--- EXTRACTED DATA ---

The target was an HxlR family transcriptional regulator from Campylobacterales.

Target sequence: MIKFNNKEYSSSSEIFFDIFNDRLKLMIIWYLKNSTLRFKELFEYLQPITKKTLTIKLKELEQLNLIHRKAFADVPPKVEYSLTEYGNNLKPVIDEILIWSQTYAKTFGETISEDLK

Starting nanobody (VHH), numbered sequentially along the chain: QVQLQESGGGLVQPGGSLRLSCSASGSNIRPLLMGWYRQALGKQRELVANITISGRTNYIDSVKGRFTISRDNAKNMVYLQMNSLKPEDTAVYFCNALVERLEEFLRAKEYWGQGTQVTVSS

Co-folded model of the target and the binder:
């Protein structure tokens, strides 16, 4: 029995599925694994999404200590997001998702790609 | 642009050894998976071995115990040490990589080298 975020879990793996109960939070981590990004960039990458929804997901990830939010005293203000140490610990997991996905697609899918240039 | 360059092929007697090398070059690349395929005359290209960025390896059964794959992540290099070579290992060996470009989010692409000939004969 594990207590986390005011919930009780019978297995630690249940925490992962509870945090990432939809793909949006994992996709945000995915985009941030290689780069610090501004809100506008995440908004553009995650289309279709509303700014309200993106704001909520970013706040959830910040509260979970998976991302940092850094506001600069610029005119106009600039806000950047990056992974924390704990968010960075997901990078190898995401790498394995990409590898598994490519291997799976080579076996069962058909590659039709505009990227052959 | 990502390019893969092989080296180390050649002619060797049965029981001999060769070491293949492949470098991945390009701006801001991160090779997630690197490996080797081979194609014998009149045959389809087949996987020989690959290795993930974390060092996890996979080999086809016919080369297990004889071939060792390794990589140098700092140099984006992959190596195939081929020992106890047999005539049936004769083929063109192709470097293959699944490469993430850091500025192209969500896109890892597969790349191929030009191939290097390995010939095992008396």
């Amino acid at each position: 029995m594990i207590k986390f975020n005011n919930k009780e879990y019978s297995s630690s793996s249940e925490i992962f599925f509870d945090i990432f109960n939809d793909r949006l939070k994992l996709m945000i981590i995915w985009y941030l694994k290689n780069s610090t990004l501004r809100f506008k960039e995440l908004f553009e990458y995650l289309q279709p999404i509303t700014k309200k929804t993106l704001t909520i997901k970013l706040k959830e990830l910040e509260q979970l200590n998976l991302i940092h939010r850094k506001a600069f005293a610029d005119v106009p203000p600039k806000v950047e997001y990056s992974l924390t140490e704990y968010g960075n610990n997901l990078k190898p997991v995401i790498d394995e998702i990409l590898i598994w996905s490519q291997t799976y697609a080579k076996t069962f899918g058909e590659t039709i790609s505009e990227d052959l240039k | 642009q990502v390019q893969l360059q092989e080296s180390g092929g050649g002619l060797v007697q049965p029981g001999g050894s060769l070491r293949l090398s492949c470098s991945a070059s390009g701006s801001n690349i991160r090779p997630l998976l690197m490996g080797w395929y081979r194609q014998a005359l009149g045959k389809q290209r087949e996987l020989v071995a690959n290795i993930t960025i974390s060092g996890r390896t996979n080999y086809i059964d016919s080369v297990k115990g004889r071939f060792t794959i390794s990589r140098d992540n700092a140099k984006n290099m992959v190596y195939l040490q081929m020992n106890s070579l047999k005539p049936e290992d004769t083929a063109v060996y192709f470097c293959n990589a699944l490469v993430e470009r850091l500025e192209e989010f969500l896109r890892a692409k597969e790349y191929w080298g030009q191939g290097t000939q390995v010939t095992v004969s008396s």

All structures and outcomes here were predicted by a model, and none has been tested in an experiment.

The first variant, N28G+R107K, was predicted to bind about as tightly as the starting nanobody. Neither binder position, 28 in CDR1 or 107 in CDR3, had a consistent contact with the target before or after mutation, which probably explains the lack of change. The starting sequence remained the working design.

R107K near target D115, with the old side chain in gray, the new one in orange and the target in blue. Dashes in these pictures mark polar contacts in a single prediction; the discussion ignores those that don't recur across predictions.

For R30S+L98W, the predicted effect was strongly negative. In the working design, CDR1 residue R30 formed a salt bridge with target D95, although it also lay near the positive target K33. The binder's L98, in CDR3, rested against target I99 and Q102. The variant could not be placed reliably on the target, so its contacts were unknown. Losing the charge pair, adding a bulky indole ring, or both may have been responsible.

---

> WHAT THIS TASK INVOLVES:
Return only the exact lines from the opening of the records through the line that contains "Co-folded model of", both included.

> OUTPUT:
The target was an HxlR family transcriptional regulator from Campylobacterales.

Target sequence: MIKFNNKEYSSSSEIFFDIFNDRLKLMIIWYLKNSTLRFKELFEYLQPITKKTLTIKLKELEQLNLIHRKAFADVPPKVEYSLTEYGNNLKPVIDEILIWSQTYAKTFGETISEDLK

Starting nanobody (VHH), numbered sequentially along the chain: QVQLQESGGGLVQPGGSLRLSCSASGSNIRPLLMGWYRQALGKQRELVANITISGRTNYIDSVKGRFTISRDNAKNMVYLQMNSLKPEDTAVYFCNALVERLEEFLRAKEYWGQGTQVTVSS

Co-folded model of the target and the binder:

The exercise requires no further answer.